» **Aim of the task**: What is needed is an exact repetition of the lines below, from the first one through the one holding "## Candidate 2: Y52E", with no pictures and nothing else.

» **Source data**:
========================

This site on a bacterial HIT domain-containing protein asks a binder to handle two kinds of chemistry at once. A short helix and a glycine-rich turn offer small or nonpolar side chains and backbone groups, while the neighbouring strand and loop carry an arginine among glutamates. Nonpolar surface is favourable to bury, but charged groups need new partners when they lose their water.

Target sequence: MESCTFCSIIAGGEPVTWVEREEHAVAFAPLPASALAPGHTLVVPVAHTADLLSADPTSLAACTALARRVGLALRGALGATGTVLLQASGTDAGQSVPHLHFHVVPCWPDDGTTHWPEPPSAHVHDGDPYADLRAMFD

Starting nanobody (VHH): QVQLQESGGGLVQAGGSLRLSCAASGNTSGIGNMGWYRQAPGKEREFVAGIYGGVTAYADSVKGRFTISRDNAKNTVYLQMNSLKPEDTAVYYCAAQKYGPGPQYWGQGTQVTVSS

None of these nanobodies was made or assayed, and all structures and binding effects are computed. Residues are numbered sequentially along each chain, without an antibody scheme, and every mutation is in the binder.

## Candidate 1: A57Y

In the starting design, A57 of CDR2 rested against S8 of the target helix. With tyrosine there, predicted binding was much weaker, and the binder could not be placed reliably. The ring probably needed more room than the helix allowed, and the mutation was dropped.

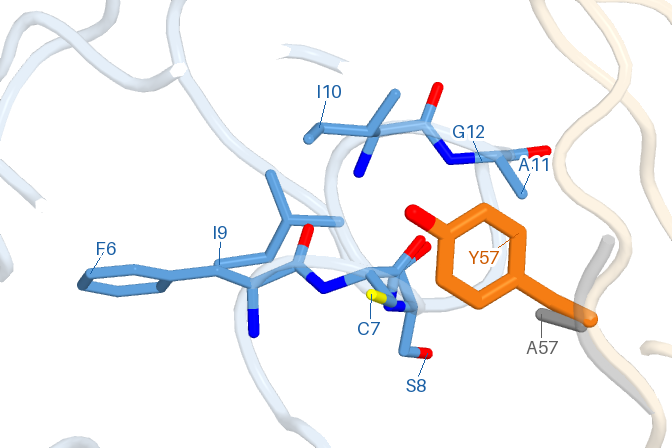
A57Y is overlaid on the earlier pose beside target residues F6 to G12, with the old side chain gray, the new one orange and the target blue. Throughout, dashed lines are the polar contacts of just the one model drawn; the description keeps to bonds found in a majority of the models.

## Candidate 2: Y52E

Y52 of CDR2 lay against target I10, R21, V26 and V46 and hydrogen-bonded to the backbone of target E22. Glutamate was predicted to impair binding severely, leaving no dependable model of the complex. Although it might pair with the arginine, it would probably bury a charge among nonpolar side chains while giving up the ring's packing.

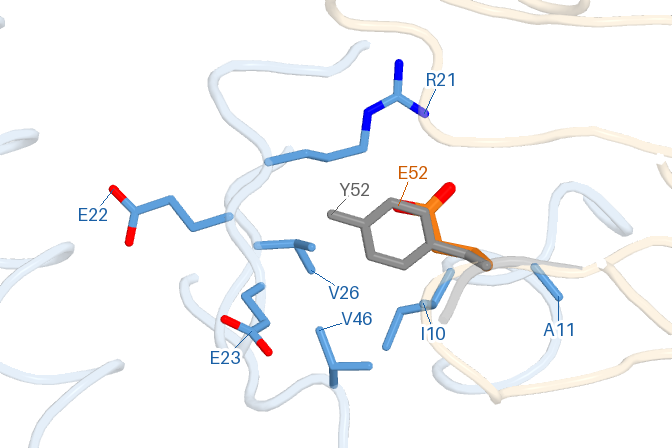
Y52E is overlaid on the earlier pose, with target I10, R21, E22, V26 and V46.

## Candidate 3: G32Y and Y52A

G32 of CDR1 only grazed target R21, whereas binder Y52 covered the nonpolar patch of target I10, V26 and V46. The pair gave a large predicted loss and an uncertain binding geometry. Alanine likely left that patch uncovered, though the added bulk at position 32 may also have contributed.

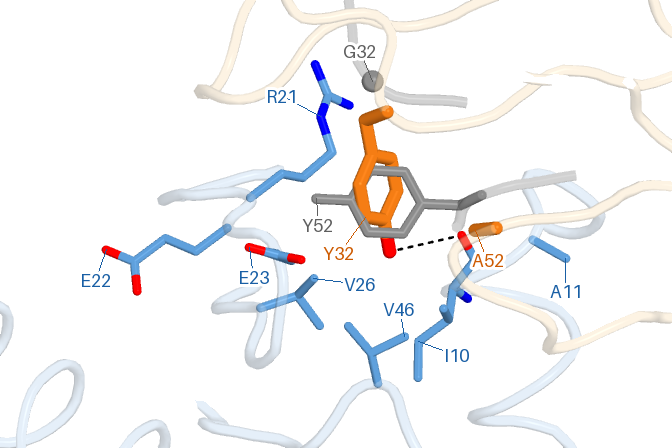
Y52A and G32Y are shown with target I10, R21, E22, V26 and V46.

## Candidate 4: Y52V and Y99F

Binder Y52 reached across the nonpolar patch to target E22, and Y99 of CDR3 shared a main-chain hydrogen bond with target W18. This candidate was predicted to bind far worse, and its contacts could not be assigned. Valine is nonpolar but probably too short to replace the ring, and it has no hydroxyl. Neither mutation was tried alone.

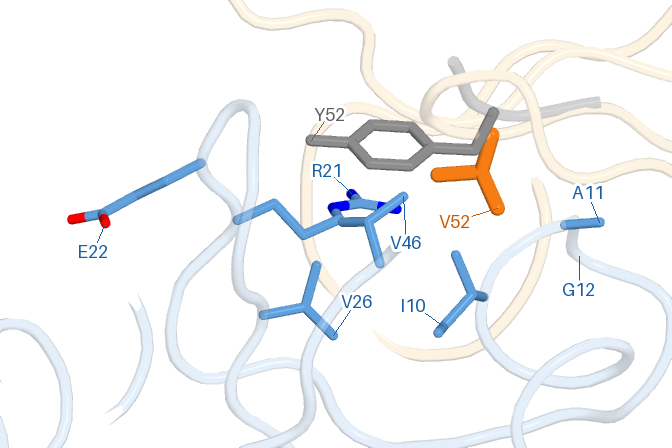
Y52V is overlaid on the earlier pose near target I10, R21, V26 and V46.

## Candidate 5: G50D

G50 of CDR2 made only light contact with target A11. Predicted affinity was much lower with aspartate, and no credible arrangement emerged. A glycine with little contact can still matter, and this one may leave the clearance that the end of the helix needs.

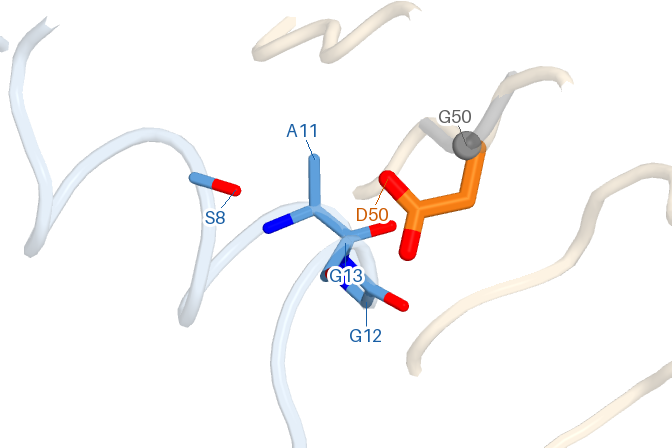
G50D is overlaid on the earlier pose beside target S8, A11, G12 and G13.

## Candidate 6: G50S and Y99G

========================

» **Response to this exercise**:
This site on a bacterial HIT domain-containing protein asks a binder to handle two kinds of chemistry at once. A short helix and a glycine-rich turn offer small or nonpolar side chains and backbone groups, while the neighbouring strand and loop carry an arginine among glutamates. Nonpolar surface is favourable to bury, but charged groups need new partners when they lose their water.

Target sequence: MESCTFCSIIAGGEPVTWVEREEHAVAFAPLPASALAPGHTLVVPVAHTADLLSADPTSLAACTALARRVGLALRGALGATGTVLLQASGTDAGQSVPHLHFHVVPCWPDDGTTHWPEPPSAHVHDGDPYADLRAMFD

Starting nanobody (VHH): QVQLQESGGGLVQAGGSLRLSCAASGNTSGIGNMGWYRQAPGKEREFVAGIYGGVTAYADSVKGRFTISRDNAKNTVYLQMNSLKPEDTAVYYCAAQKYGPGPQYWGQGTQVTVSS

None of these nanobodies was made or assayed, and all structures and binding effects are computed. Residues are numbered sequentially along each chain, without an antibody scheme, and every mutation is in the binder.

## Candidate 1: A57Y

In the starting design, A57 of CDR2 rested against S8 of the target helix. With tyrosine there, predicted binding was much weaker, and the binder could not be placed reliably. The ring probably needed more room than the helix allowed, and the mutation was dropped.

A57Y is overlaid on the earlier pose beside target residues F6 to G12, with the old side chain gray, the new one orange and the target blue. Throughout, dashed lines are the polar contacts of just the one model drawn; the description keeps to bonds found in a majority of the models.

## Candidate 2: Y52E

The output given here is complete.